Outfielder Juan Soto The San Diego Padres on Friday agreed to a one-year, $23 million contract to avoid arbitration, sources tell ESPN, in what is expected to be the richest deal on a day when hundreds of players settle their salaries for the 2023 season.
The arbitration process allows players with more than three years of major league service to negotiate their salary with teams for the upcoming season. In cases where the parties can’t reach terms on a deal by Friday’s deadline, they trade numbers which they then take to an arbitration session, where a three-person panel hears a case and chooses a side.
Soto, 24, is in his third year of arbitration, where he was one of a handful of so-called Super 2s — players who qualified after two or more seasons in the major leagues — and previously made $8.5 million and $17.1 million in the system.
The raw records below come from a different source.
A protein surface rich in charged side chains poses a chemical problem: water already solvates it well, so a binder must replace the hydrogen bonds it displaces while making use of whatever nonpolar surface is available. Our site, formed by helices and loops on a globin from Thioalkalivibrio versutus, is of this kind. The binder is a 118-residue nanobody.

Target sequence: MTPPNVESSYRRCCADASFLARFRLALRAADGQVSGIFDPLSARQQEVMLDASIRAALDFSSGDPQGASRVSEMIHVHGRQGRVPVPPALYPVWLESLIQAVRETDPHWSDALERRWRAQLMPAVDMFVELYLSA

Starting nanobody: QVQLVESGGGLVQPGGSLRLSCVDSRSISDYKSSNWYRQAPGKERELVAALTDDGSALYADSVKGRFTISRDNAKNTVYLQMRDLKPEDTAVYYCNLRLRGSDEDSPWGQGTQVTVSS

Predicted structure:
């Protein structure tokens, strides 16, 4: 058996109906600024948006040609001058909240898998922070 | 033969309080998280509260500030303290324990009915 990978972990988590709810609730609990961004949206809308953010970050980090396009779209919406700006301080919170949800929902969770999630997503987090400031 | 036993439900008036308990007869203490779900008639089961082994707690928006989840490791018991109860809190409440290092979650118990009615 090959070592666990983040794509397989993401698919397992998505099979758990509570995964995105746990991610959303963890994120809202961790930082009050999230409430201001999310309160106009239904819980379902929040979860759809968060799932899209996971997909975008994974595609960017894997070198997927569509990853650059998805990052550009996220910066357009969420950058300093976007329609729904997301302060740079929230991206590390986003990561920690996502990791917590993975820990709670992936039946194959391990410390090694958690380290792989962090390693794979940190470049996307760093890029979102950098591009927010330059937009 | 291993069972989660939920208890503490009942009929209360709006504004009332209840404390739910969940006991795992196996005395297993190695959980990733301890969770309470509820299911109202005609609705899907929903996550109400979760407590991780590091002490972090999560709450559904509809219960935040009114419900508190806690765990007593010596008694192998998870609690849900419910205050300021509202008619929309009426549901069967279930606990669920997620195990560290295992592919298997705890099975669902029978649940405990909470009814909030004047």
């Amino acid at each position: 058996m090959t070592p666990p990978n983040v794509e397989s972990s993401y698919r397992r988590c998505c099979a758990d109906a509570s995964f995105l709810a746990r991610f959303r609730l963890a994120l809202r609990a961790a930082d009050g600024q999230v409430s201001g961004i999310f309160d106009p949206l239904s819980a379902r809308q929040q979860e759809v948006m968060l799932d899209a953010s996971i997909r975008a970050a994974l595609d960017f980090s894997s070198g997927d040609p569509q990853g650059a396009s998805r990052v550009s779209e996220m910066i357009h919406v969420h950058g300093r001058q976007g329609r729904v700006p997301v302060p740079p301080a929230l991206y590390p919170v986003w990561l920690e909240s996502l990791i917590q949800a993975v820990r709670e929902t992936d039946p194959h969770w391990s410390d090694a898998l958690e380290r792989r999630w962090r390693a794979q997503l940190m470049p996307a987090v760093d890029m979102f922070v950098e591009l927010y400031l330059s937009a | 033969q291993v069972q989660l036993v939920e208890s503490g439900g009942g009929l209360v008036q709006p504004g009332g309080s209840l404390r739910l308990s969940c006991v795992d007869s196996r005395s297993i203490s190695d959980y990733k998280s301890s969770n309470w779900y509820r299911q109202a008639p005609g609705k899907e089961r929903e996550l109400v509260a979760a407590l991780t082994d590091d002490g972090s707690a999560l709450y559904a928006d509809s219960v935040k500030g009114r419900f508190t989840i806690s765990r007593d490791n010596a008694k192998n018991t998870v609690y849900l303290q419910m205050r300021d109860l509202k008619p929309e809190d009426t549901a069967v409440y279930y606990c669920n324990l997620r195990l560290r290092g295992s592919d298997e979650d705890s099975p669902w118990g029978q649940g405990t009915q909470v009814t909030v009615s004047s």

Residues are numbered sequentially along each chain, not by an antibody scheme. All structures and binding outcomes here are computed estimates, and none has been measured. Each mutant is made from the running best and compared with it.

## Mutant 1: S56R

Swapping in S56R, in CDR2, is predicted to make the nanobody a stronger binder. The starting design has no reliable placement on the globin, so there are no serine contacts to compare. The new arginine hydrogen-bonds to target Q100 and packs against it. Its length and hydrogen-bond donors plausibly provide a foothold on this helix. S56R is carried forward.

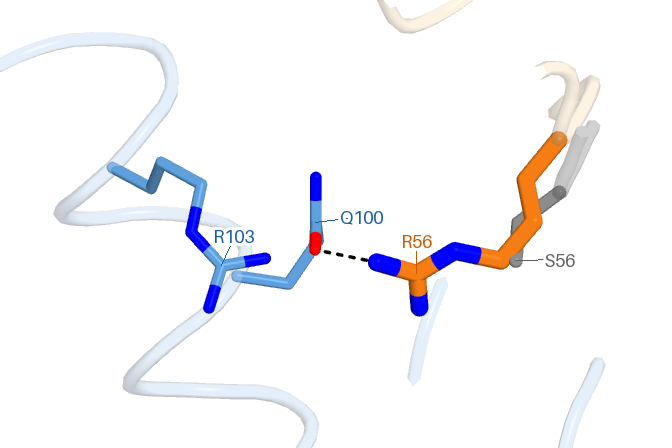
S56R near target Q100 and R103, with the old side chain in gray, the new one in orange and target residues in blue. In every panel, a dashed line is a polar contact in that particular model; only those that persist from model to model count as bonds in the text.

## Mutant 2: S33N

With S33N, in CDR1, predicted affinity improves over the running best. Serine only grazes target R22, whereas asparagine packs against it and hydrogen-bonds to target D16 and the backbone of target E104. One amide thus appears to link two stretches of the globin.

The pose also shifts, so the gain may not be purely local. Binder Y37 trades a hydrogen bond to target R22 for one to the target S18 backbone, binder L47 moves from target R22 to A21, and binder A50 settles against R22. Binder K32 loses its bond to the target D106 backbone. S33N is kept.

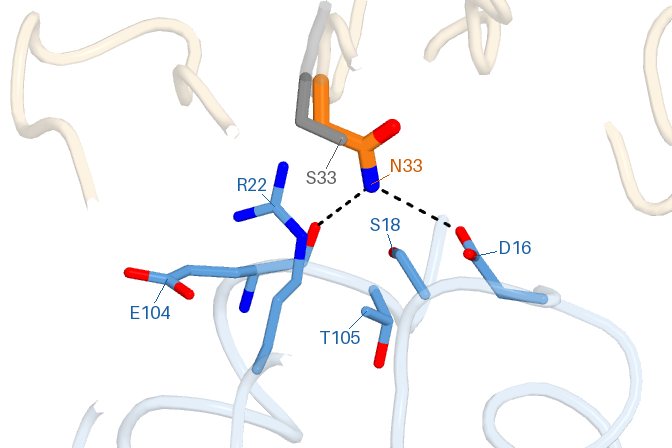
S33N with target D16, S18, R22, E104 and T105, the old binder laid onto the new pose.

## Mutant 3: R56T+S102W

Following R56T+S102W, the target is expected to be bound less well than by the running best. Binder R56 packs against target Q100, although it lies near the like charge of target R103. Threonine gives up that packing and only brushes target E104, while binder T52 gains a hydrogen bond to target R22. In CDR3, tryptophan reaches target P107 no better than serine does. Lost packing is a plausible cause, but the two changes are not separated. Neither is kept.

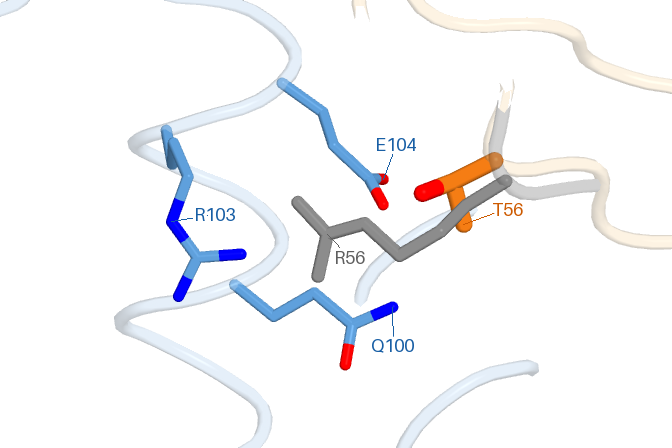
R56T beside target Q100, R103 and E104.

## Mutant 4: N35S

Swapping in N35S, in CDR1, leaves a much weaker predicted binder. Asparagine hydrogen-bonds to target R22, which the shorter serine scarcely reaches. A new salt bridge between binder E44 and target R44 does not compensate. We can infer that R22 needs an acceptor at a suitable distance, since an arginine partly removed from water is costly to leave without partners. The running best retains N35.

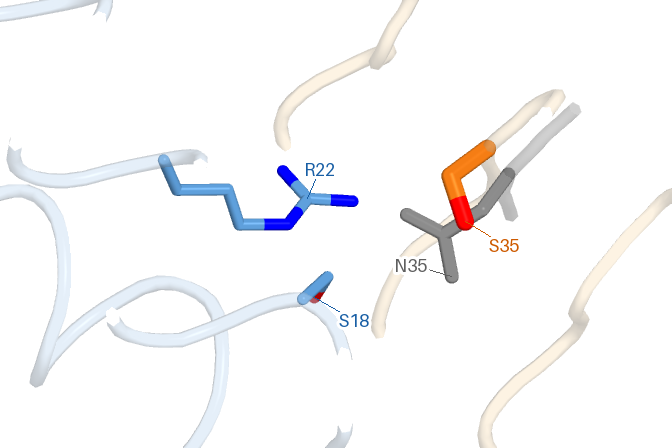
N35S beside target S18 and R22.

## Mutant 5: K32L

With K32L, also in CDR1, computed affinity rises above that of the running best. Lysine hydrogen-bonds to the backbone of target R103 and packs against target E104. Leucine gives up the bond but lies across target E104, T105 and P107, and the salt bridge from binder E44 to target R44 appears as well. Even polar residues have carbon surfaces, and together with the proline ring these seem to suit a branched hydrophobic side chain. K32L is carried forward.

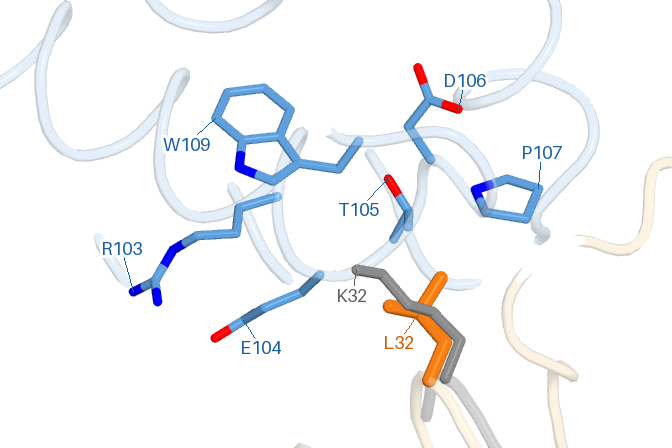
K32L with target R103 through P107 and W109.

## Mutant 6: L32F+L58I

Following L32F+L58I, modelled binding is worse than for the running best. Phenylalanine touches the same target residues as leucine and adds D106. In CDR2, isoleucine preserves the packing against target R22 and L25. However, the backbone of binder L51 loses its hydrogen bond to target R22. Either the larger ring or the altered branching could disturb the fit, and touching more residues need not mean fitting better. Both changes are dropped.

With another judging cycle to go, Soto has a good chance of success Shuhei Ohtaniwho agreed a $30 million deal this winter, for the largest salary ever for an arbitration-eligible player.
Ohtani, 28, is set to arrive in free agency after the 2023 season and could ask for the first $500 million-plus deal in baseball history. Soto, who rejected a 14-year, $440 million contract from the Washington Nationals before being traded to San Diego before a July deadline, has access to free agency after the 2024 season and could find himself in the same financial neighborhood.
Others who have made big paychecks as deals are completed in the late morning and Friday afternoon include:
While players who don’t settle by Friday often end up at hearings in February, they are free to negotiate with teams and reach terms beforehand. The Seattle Mariners announced that they had failed to reach agreements with three players, including a football player Teuscar Hernandezwhich they acquired in this winter’s trade.